The Xbox One S is also completely compatible with all current and future Xbox One games. Several will appear with HDR graphics, but even they will run in a conventional Xbox One without the added visual flair. Microsoft has said that it's direct answer to the PS4 Pro, the Project Scorpio, will also be compatible with all Xbox One games when it comes out in late 2017.

The Xbox One S is priced at a very reasonable £249 for the 500GB model, £299 for the 1TB and £349 for the 2TB edition, although the latter is now completely sold out.

It could be said that the bigger bargain is the PS4 Pro. At £349, it matches the top end Xbox One S, but it is a far more powerful machine.

The Xbox One S is already in shops although, as we mentioned above, the 2TB launch edition is already reportedly out of stock. You will have to plump for the 500GB and 1TB versions instead.

The PS4 Pro's release date came as quite a shock at the PlayStation Meeting in New York. Nobody even expected it to be available this year, let alone the 10 November.

Some of those already in the know would say that this was an unfair comparison from the off. The PS4 Pro is designed to be a considerable step-up from the PS4, while the Xbox One S is more of a stop-gap console until Microsoft's Project Scorpio comes later next year.

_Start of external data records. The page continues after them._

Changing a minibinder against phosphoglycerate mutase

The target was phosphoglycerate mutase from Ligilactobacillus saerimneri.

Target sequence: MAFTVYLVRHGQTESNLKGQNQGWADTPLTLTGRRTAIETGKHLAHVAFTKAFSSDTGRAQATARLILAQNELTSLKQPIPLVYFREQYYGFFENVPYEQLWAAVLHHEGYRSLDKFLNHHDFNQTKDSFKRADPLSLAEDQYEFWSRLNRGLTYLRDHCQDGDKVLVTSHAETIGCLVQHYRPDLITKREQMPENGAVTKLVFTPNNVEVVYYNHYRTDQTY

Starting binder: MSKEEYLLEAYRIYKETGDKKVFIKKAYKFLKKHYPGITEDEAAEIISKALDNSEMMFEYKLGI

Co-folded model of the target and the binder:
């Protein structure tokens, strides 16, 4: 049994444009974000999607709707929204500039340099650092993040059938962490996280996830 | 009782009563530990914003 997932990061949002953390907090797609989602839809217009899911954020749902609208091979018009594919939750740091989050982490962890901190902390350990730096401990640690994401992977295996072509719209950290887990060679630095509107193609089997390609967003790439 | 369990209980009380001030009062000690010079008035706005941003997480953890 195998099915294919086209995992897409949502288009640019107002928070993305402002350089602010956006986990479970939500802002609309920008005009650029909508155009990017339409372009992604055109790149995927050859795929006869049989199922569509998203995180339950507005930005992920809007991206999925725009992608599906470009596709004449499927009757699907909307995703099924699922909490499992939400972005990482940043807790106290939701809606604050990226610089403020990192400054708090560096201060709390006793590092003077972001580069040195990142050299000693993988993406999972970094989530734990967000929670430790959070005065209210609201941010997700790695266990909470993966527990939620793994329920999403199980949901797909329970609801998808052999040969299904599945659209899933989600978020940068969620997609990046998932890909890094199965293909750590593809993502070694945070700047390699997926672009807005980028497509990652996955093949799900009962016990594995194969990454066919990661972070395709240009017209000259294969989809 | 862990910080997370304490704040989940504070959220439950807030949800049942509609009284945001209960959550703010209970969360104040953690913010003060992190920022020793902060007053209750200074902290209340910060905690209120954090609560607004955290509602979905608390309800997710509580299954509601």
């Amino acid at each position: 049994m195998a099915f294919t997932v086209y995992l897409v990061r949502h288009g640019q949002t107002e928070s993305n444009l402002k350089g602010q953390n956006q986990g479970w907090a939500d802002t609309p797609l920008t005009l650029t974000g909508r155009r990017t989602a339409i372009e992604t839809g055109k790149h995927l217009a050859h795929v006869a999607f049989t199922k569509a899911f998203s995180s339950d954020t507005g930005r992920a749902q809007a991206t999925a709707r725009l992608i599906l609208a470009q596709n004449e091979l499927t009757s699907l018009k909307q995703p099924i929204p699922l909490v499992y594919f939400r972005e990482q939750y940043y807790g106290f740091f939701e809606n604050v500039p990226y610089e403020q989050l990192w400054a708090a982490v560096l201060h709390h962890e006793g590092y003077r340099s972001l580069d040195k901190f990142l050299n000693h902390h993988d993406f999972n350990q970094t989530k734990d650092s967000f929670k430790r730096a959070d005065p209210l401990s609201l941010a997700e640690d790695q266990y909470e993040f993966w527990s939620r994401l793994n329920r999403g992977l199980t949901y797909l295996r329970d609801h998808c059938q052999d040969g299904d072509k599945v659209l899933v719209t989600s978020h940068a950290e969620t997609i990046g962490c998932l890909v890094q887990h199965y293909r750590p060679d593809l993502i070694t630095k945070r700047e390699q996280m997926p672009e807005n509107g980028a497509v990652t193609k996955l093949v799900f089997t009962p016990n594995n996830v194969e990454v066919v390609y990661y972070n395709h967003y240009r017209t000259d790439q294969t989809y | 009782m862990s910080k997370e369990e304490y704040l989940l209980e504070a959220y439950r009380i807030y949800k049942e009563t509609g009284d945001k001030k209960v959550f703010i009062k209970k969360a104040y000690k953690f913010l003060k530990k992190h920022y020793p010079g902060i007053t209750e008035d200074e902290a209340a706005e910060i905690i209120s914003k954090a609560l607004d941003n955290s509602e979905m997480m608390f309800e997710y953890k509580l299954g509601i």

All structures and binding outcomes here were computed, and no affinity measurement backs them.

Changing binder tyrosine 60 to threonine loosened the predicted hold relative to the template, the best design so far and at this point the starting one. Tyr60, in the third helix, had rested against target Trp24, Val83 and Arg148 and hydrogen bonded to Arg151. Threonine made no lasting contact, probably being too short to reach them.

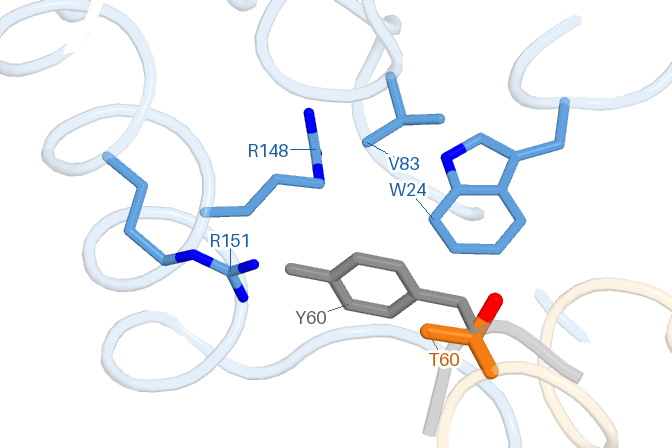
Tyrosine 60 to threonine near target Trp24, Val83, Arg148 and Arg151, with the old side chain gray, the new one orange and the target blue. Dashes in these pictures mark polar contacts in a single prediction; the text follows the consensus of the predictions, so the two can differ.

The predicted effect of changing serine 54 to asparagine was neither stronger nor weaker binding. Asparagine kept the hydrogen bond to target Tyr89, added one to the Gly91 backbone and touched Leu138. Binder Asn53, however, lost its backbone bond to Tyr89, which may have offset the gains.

Indeed, Project Scorpio is the Pro's direct peer, not the Xbox One S, and that's where the true next-next gen battle will take place.

As it stands, the Xbox One S is an excellent console and has the added bonus of being the cheapest 4K Blu-ray player on the market. However, the PS4 Pro is by far and away the best games machine, with stunning 4K graphics for those with compatible TVs.